The staff reward scheme is therefore more than a referral bonus. It is a signal that Revolut sees business banking as a route to higher-value relationships and more predictable income. Corporate accounts can bring payment flows, deposits, foreign exchange, card spending and software-style subscriptions, giving the fintech a larger share of each customer’s financial activity.

Revolut reported its strongest annual results for 2025, with revenue rising 46 per cent to £4.5bn and pre-tax profit increasing 57 per cent to £1.7bn. Customer balances, including money held with partner institutions, rose 66 per cent to £50.2bn. Retail customers grew 30 per cent to 68.3mn, keeping the company on a growth path that few private financial technology groups have matched.

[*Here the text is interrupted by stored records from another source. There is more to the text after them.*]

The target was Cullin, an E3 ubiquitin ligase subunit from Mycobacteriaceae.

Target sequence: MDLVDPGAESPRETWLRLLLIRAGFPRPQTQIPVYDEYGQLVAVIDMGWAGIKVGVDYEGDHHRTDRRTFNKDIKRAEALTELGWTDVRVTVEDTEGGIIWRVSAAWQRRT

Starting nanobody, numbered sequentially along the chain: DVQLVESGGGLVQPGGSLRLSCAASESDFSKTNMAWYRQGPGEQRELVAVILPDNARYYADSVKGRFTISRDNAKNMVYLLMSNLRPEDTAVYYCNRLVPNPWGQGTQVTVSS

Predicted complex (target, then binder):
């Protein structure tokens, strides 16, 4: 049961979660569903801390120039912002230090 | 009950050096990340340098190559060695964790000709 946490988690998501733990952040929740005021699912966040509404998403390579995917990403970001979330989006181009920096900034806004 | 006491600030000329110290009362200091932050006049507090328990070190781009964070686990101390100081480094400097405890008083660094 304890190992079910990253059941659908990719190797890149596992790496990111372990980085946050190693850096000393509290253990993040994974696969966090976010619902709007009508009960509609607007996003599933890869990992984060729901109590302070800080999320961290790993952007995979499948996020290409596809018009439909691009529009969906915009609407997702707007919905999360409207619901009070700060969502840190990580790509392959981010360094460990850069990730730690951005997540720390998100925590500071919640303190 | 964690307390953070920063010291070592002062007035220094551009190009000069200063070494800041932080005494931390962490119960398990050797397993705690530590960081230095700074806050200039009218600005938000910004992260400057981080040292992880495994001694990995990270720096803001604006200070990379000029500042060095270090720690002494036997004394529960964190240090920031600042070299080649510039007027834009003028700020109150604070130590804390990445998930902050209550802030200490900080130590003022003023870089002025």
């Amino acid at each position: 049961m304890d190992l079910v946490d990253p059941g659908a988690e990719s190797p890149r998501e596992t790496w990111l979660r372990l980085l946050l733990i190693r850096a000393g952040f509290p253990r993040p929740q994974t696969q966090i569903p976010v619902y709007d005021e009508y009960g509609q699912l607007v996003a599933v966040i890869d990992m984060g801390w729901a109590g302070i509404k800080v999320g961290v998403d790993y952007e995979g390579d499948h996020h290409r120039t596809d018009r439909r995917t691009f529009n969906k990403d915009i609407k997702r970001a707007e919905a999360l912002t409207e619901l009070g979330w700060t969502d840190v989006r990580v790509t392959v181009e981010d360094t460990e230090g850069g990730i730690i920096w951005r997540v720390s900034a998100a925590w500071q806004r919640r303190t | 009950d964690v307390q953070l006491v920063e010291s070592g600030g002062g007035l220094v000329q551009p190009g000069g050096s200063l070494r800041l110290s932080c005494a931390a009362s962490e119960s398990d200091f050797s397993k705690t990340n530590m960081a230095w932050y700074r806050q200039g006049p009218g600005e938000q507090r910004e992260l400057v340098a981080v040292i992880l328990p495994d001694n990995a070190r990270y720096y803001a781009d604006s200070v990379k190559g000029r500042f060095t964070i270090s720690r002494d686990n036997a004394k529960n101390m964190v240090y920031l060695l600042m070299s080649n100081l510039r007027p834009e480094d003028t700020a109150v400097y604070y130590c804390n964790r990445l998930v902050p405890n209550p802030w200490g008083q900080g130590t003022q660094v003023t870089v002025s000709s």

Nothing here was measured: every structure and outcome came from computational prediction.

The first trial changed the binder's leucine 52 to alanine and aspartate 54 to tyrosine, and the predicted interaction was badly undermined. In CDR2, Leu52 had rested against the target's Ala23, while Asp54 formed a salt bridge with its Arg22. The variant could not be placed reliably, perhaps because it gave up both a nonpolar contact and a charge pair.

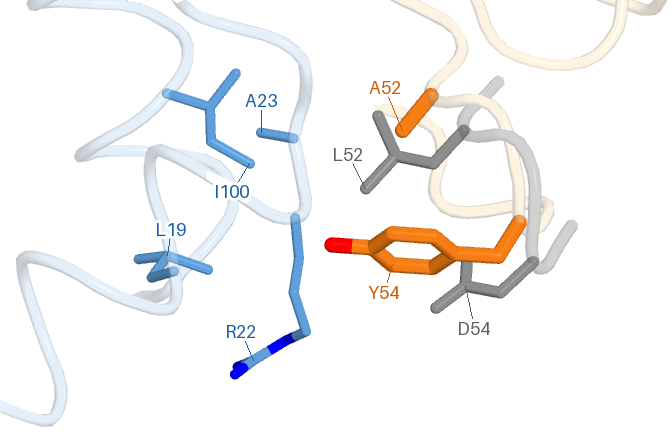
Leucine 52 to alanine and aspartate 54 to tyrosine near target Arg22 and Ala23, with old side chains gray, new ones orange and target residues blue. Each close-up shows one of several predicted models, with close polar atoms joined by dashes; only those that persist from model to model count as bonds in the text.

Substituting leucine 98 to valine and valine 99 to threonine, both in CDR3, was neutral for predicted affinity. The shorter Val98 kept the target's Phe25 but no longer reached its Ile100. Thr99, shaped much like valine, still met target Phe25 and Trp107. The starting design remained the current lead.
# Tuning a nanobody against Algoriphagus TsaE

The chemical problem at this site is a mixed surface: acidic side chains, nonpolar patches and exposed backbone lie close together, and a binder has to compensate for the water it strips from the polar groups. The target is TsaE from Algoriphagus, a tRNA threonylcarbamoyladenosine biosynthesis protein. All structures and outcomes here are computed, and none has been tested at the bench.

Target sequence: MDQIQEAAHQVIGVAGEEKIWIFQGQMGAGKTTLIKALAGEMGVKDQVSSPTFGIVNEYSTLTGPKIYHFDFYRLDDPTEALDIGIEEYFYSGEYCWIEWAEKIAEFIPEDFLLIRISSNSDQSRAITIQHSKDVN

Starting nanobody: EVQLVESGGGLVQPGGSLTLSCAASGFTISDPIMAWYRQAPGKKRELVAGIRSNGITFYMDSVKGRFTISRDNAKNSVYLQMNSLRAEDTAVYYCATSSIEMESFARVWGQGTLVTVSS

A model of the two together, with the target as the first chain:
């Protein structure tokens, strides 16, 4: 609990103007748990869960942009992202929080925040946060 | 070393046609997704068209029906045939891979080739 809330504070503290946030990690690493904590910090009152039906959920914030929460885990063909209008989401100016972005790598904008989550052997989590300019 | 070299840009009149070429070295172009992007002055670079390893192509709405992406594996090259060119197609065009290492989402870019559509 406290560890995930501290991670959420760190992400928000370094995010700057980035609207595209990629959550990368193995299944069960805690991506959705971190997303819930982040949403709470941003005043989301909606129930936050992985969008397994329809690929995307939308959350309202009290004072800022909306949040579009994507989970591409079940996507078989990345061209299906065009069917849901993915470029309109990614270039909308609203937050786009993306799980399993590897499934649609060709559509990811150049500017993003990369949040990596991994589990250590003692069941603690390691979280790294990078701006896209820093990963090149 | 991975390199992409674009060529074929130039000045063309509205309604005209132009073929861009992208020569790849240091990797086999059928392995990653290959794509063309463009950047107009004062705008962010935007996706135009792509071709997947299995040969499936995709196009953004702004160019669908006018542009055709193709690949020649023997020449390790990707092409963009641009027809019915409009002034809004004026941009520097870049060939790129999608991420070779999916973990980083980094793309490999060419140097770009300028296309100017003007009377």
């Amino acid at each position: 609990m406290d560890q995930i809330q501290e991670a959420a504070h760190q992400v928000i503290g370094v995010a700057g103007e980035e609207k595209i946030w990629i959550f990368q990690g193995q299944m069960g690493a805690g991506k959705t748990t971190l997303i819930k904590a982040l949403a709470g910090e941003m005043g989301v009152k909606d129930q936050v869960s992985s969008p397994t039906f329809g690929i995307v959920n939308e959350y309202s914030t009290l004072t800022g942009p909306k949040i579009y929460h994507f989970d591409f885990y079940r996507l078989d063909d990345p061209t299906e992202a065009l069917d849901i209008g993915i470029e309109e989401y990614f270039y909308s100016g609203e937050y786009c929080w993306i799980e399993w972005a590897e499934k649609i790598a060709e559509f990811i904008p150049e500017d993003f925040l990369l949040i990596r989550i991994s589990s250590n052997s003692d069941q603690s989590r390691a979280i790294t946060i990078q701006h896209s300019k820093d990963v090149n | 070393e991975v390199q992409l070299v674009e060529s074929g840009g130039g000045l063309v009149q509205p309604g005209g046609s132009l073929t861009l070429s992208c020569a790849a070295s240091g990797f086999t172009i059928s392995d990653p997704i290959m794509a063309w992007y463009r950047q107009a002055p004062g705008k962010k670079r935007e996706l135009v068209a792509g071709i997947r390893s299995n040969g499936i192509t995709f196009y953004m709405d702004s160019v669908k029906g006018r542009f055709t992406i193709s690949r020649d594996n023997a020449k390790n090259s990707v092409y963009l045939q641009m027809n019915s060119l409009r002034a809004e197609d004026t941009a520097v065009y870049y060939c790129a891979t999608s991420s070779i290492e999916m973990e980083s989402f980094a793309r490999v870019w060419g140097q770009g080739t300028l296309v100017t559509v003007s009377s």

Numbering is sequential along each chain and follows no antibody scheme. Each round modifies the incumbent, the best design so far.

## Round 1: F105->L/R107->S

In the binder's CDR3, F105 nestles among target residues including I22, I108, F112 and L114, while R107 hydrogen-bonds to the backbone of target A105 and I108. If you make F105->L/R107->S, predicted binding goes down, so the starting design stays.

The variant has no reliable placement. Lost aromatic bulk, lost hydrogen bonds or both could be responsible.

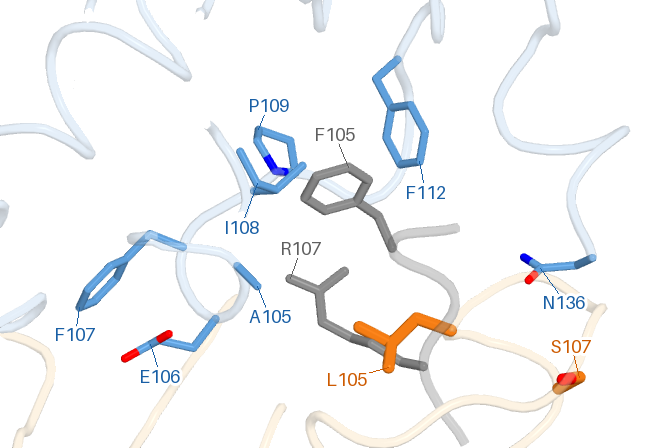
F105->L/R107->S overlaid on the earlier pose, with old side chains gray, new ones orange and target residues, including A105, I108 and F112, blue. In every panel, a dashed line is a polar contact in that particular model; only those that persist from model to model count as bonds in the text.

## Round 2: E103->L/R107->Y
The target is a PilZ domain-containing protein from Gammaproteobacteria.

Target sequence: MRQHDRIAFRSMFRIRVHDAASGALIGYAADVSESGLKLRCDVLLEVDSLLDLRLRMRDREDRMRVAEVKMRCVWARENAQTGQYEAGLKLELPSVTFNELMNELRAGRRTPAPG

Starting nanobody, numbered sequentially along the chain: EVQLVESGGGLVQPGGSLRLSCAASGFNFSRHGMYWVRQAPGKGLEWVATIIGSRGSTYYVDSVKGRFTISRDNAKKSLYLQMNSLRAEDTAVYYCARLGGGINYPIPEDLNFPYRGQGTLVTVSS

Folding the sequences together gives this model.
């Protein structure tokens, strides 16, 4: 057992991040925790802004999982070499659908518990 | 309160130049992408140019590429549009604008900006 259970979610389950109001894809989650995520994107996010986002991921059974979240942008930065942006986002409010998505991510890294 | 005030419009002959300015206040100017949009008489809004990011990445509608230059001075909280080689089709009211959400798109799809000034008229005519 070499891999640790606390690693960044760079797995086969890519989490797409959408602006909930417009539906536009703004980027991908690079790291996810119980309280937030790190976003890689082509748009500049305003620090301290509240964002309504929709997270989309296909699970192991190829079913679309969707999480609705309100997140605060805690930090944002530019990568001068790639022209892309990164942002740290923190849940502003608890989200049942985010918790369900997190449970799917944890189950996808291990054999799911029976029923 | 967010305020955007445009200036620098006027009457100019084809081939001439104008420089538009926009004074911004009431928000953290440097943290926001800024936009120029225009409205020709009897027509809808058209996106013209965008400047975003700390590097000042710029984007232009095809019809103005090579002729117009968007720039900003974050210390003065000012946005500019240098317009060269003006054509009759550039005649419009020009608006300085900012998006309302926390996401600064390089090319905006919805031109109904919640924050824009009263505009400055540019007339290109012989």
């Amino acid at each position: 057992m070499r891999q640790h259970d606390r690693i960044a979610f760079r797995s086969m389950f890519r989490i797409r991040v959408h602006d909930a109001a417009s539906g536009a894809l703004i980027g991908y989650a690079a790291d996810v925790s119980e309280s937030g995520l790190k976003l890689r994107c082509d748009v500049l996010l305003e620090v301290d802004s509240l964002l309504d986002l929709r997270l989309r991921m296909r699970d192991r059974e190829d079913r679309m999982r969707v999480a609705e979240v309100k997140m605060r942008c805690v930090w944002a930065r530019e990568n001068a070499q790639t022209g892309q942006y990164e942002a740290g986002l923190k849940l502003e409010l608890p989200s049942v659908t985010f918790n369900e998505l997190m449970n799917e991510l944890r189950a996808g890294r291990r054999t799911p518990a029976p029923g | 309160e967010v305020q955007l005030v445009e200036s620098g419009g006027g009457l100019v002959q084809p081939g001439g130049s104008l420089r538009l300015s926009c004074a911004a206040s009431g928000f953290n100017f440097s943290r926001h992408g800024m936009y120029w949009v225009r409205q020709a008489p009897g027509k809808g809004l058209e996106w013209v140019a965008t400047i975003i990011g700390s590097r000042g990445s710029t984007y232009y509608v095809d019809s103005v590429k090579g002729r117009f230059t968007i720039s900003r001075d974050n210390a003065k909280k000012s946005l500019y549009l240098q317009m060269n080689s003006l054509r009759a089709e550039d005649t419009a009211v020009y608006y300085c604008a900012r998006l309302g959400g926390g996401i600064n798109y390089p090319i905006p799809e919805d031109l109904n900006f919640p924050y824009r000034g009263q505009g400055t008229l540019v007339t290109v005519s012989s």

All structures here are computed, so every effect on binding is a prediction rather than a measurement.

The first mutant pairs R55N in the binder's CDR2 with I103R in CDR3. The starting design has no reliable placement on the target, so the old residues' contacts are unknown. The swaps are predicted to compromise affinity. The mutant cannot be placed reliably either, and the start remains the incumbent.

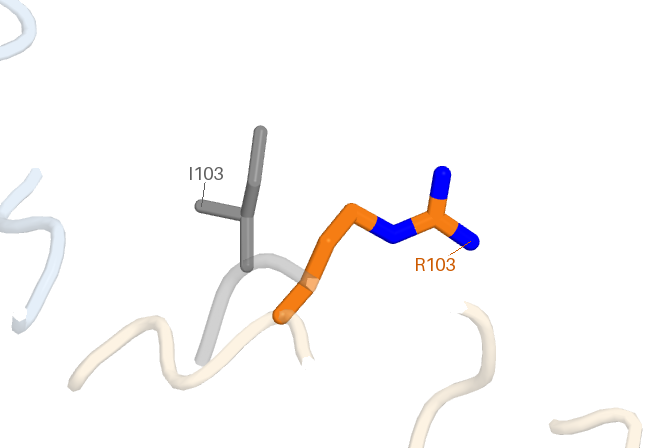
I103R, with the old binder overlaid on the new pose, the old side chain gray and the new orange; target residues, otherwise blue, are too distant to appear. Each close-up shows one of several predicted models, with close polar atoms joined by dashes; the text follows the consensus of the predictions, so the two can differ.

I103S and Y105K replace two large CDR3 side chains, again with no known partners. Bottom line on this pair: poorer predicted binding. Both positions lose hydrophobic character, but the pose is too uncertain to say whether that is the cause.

The campaign also comes as Revolut prepares for a more demanding regulatory and capital markets environment. The company received a UK banking licence with restrictions in 2024 and gained permission in March to move ahead with its UK bank launch, opening the way for lending products such as credit cards, personal loans and overdrafts. A stronger business banking arm could help diversify income as consumer-focused products face tighter competition and regulatory scrutiny.

Storonsky has indicated that a public listing remains at least two years away, while investor attention has focused on whether Revolut can justify a valuation far above traditional European banks. The company was valued at $75bn in a secondary share sale, up from $45bn in 2024. Ambitions for a much higher eventual market value depend on continued customer growth, disciplined compliance and evidence that the platform can generate bank-like earnings without losing its fintech speed.

The new incentive also revives debate about Revolut’s demanding internal culture. The company has long been known for aggressive targets, fast execution and close measurement of performance. Supporters argue that this operating style has allowed it to move faster than incumbents, launch products across multiple markets and build a global brand from a prepaid travel card launched in 2015. Critics say the pressure can heighten risks around staff workload, governance and customer service.

Regulatory confidence remains central to Revolut’s prospects. The company has spent years strengthening controls after concerns over accounting, compliance and risk management delayed progress on its UK banking ambitions. Its internal systems now place greater emphasis on conduct, risk discipline and compliance performance, reflecting the demands of operating as a bank rather than only a payments and e-money platform.